→ **Requirement**:
What is needed here is an exact repetition of the records below, beginning at the line that has "Phe33 to His and Leu97 to Val near" and stopping after the line that has "Q: How does E13Y+R26N+R30E, in".

(Stored data)

┏━━

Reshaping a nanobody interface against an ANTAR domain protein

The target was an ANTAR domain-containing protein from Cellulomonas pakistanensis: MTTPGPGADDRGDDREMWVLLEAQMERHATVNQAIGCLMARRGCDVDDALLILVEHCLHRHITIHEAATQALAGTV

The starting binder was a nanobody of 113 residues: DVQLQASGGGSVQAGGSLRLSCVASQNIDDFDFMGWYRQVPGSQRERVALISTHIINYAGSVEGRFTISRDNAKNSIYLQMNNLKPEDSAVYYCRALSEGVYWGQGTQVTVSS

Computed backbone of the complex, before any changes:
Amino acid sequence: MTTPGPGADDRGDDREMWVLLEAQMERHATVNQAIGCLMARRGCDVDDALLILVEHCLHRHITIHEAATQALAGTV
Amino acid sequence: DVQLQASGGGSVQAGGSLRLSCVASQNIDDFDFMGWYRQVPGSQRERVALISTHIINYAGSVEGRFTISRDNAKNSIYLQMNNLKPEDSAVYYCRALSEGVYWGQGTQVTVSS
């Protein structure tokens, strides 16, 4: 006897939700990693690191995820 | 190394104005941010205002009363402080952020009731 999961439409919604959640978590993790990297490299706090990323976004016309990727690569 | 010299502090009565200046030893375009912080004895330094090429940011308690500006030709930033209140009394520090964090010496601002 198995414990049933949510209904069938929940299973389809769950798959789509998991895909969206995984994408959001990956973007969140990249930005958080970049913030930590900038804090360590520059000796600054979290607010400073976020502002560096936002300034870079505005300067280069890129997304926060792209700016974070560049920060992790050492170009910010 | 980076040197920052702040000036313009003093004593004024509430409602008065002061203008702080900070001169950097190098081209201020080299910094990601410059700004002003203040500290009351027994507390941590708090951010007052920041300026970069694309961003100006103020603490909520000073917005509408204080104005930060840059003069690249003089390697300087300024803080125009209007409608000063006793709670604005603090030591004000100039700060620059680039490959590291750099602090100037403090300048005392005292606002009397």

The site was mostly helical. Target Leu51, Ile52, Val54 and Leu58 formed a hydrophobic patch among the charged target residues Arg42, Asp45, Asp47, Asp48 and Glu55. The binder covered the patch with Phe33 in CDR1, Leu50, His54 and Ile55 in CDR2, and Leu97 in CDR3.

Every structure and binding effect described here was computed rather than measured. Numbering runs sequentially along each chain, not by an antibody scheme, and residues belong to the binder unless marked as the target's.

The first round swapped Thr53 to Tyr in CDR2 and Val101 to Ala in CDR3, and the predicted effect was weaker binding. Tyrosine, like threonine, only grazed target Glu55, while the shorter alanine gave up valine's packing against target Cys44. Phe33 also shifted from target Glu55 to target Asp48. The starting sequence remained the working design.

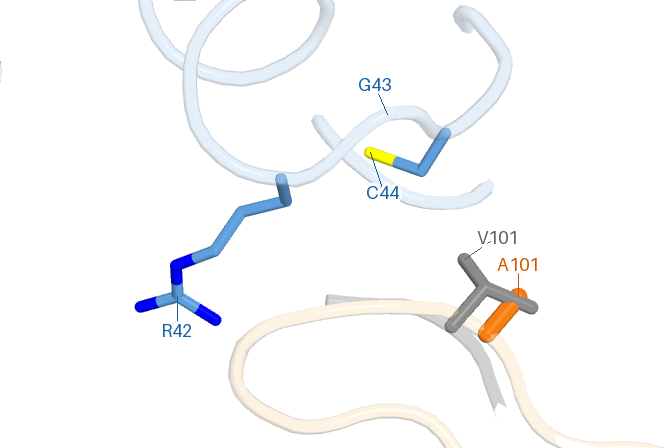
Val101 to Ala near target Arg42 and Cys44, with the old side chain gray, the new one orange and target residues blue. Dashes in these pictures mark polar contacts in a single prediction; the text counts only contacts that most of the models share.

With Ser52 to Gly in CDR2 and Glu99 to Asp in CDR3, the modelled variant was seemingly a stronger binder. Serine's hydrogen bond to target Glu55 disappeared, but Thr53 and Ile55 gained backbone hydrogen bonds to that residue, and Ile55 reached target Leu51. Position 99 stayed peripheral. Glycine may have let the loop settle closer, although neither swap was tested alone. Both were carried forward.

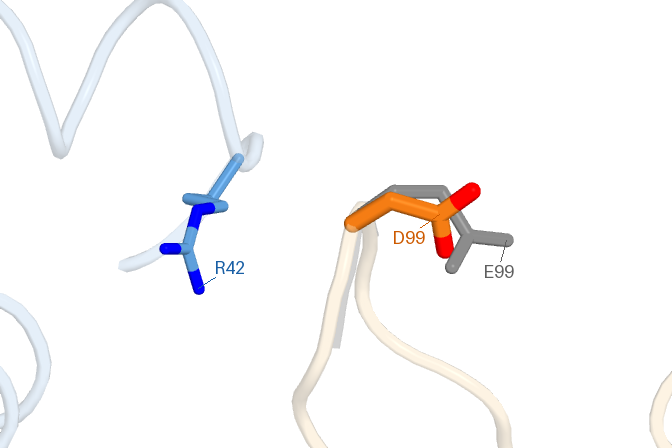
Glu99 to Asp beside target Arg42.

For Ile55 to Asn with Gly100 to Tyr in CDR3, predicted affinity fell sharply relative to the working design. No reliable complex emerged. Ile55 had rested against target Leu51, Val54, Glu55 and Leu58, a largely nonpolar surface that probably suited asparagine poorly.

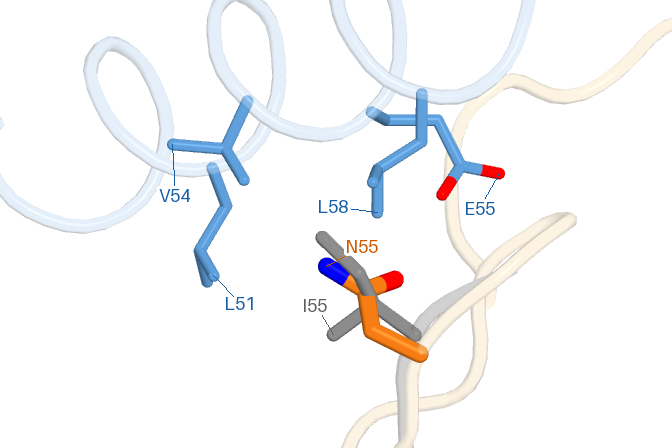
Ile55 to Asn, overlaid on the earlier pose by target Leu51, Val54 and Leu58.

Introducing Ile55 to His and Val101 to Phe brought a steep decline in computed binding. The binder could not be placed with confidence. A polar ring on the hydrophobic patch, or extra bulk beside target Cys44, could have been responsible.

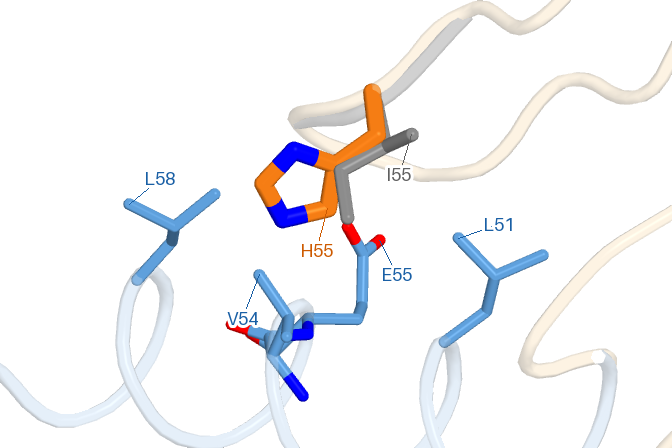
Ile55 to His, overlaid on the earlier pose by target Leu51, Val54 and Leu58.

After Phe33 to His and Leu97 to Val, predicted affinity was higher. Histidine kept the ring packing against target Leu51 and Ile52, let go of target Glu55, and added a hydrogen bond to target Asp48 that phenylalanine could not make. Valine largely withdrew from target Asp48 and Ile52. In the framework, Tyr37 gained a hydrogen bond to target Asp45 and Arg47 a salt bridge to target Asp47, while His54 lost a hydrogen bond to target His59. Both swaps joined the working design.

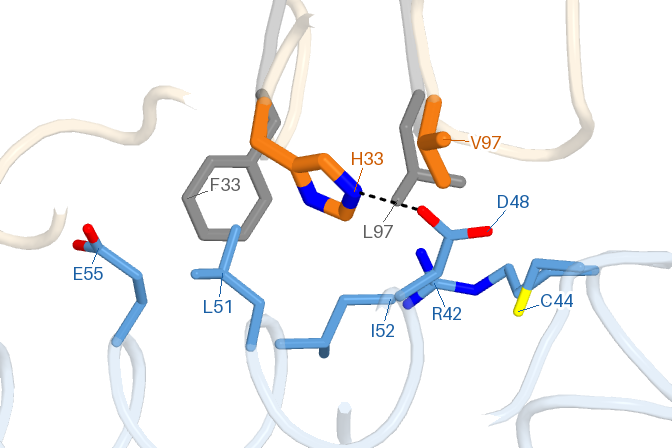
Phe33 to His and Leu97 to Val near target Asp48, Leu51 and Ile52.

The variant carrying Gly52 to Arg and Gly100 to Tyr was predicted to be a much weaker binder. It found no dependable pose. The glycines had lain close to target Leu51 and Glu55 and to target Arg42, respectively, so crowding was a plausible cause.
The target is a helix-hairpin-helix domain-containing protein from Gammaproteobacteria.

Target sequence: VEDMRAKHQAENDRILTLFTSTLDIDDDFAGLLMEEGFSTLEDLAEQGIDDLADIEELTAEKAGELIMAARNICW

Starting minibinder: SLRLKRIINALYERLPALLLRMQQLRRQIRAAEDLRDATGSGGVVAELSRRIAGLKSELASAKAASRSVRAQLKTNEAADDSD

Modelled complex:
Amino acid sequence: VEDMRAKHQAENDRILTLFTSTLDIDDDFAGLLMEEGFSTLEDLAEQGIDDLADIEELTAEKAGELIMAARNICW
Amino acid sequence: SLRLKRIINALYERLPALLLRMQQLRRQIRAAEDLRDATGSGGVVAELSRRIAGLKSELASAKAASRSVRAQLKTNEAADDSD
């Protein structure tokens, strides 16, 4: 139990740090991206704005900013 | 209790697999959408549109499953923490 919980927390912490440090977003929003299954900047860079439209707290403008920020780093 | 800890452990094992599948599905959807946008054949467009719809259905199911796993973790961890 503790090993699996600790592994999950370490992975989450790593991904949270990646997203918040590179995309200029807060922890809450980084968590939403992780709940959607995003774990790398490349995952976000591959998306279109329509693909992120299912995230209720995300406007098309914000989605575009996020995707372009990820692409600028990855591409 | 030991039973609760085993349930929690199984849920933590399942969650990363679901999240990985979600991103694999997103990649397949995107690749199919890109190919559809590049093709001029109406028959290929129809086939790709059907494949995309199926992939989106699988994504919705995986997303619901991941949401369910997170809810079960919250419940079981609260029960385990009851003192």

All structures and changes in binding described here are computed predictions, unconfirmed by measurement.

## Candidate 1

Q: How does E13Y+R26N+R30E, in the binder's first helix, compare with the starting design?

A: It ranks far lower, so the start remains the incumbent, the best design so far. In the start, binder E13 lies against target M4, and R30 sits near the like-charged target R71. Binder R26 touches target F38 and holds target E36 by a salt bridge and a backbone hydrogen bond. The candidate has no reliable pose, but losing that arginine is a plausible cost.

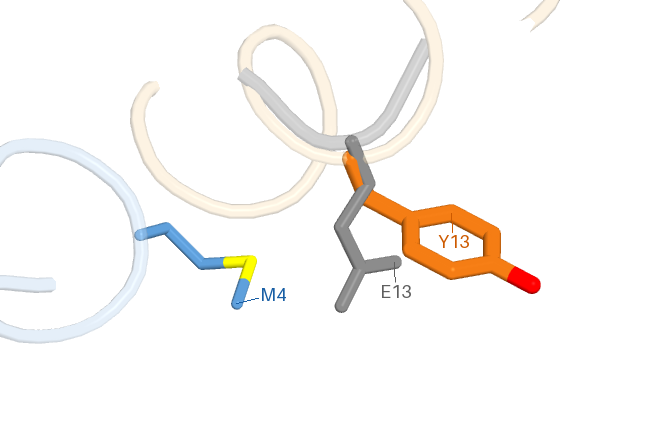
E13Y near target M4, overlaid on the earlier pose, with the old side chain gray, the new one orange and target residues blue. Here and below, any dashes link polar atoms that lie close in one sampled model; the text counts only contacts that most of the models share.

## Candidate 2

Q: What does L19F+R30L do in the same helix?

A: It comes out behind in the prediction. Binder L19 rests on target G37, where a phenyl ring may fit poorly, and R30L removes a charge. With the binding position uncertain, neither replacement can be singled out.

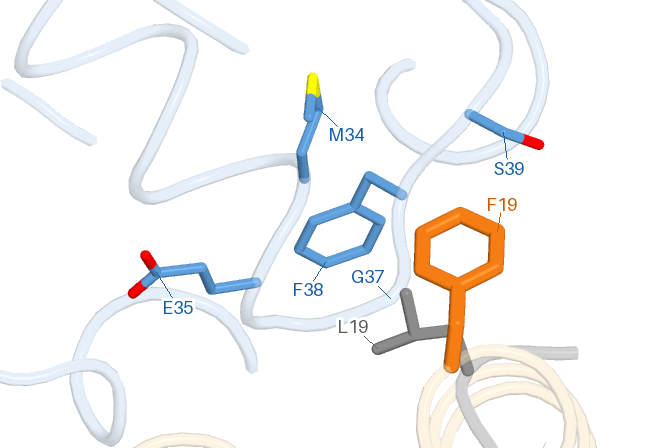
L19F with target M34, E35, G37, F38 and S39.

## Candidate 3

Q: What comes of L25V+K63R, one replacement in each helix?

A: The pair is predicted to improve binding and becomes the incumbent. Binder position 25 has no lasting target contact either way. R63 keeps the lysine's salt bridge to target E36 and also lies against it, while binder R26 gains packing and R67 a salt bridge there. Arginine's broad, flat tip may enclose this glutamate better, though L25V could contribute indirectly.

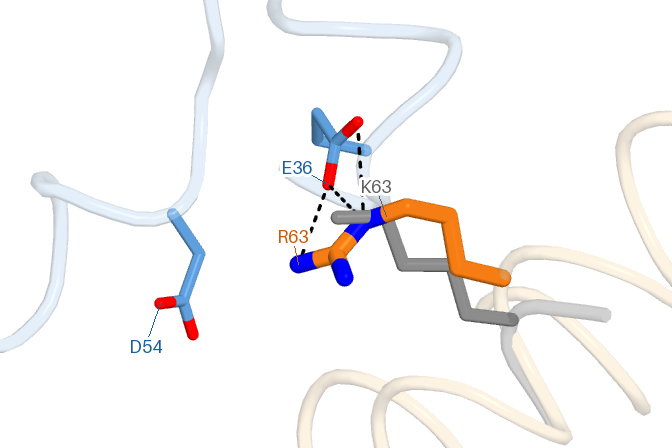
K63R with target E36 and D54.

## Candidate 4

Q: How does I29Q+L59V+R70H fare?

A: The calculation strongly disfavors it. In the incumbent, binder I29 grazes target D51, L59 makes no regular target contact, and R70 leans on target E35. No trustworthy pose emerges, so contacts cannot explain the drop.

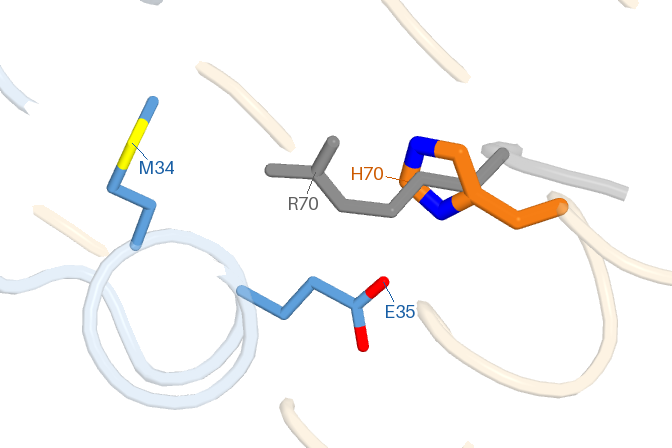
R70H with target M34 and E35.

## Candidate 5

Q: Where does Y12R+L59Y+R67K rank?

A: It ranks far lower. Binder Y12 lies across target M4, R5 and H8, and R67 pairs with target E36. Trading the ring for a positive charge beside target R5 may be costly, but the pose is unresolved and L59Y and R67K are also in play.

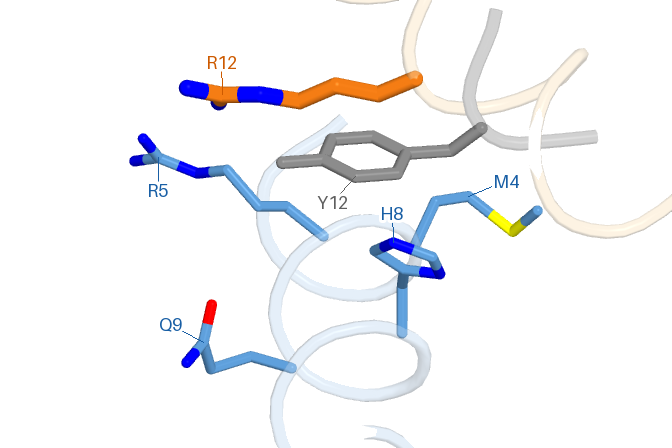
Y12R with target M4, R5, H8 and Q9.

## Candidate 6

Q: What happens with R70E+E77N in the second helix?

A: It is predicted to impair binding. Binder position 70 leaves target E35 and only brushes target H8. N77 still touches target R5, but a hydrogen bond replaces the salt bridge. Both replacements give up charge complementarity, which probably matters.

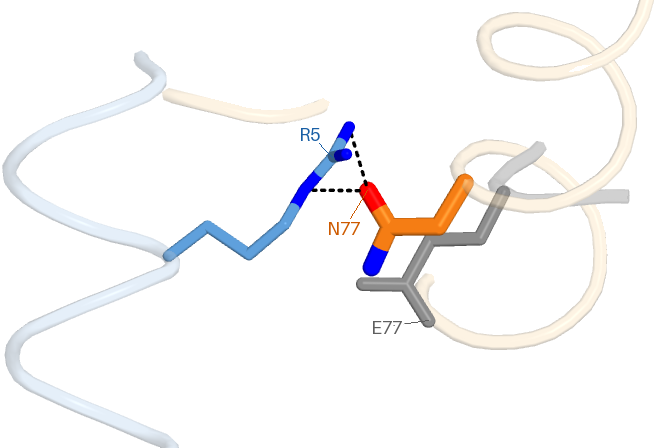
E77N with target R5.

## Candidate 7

┗━━

→ **Answer to the problem**:
Phe33 to His and Leu97 to Val near target Asp48, Leu51 and Ile52.

The variant carrying Gly52 to Arg and Gly100 to Tyr was predicted to be a much weaker binder. It found no dependable pose. The glycines had lain close to target Leu51 and Glu55 and to target Arg42, respectively, so crowding was a plausible cause.
The target is a helix-hairpin-helix domain-containing protein from Gammaproteobacteria.

Target sequence: VEDMRAKHQAENDRILTLFTSTLDIDDDFAGLLMEEGFSTLEDLAEQGIDDLADIEELTAEKAGELIMAARNICW

Starting minibinder: SLRLKRIINALYERLPALLLRMQQLRRQIRAAEDLRDATGSGGVVAELSRRIAGLKSELASAKAASRSVRAQLKTNEAADDSD

Modelled complex:
Amino acid sequence: VEDMRAKHQAENDRILTLFTSTLDIDDDFAGLLMEEGFSTLEDLAEQGIDDLADIEELTAEKAGELIMAARNICW
Amino acid sequence: SLRLKRIINALYERLPALLLRMQQLRRQIRAAEDLRDATGSGGVVAELSRRIAGLKSELASAKAASRSVRAQLKTNEAADDSD
């Protein structure tokens, strides 16, 4: 139990740090991206704005900013 | 209790697999959408549109499953923490 919980927390912490440090977003929003299954900047860079439209707290403008920020780093 | 800890452990094992599948599905959807946008054949467009719809259905199911796993973790961890 503790090993699996600790592994999950370490992975989450790593991904949270990646997203918040590179995309200029807060922890809450980084968590939403992780709940959607995003774990790398490349995952976000591959998306279109329509693909992120299912995230209720995300406007098309914000989605575009996020995707372009990820692409600028990855591409 | 030991039973609760085993349930929690199984849920933590399942969650990363679901999240990985979600991103694999997103990649397949995107690749199919890109190919559809590049093709001029109406028959290929129809086939790709059907494949995309199926992939989106699988994504919705995986997303619901991941949401369910997170809810079960919250419940079981609260029960385990009851003192």

All structures and changes in binding described here are computed predictions, unconfirmed by measurement.

## Candidate 1

Q: How does E13Y+R26N+R30E, in the binder's first helix, compare with the starting design?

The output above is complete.